We need a new definition for replication that acknowledges variation in both the original study and in the replication written report. Specifically, a written report replicates if the information collected from the replication are drawn from the same distribution as the information from the original experiment. To definitively evaluate replication we volition need multiple independent replications of the aforementioned study. This view is consistent with the long-standing idea that a claim will but be settled past a scientific process rather than a single definitive scientific paper. We support Registered Replication Reports (Simons, Holcombe, & Spellman, 2014) and other such policies that incentivize researcher contribution to these efforts.

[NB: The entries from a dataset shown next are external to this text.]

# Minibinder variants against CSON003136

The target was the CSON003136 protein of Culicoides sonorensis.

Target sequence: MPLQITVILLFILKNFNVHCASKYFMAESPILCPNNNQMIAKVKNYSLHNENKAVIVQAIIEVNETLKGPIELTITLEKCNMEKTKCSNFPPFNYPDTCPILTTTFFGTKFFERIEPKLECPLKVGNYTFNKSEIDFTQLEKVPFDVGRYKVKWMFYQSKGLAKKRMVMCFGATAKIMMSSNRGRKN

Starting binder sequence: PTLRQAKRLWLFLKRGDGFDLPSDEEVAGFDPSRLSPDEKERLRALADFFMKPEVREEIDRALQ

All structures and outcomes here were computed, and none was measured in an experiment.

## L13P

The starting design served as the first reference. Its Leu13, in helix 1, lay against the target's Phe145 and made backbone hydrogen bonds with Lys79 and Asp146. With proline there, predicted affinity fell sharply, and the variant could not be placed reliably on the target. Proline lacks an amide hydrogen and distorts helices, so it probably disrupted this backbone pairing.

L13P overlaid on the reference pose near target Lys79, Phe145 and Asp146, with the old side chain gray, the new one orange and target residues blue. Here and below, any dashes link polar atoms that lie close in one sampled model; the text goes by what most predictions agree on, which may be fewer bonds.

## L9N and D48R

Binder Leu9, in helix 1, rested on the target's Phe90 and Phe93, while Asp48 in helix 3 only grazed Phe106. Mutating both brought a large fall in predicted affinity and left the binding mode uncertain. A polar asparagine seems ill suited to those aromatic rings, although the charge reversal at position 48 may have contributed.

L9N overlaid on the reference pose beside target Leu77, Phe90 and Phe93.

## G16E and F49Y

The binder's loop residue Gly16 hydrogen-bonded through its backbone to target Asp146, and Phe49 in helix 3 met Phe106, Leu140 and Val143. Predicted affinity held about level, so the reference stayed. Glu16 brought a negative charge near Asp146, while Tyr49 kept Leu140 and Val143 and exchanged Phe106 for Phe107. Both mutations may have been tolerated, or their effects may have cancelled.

The Reproducibility Project: Psychology report highlights the fact that effects may be exaggerated and that replicating a study perfectly is challenging. Nosotros were caught off baby-sit by the immediate and strong sentiment that psychology and other sciences may exist in crisis (Gelman & Loken, 2014). The fact that many furnishings fall within the predicted ranges despite the long interval between original and replication study, the complicated nature of some of the experiments, and the differences in populations and investigators performing the studies is a reason for some guarded optimism about the scientific process. Information technology is too in line with estimates we have previously fabricated about the rate of simulated discoveries in the medical literature (Jager & Leek, 2014).

Nonetheless, our analysis too makes 2 more general points almost studying replication in psychological science. First, that replication should consider both the variability in the original study and the replication study. When both original and replication variability are considered studies may replicate statistically in ways that are unintuitive. For case, replication effects with opposite signs may still be statistically consistent with the original study.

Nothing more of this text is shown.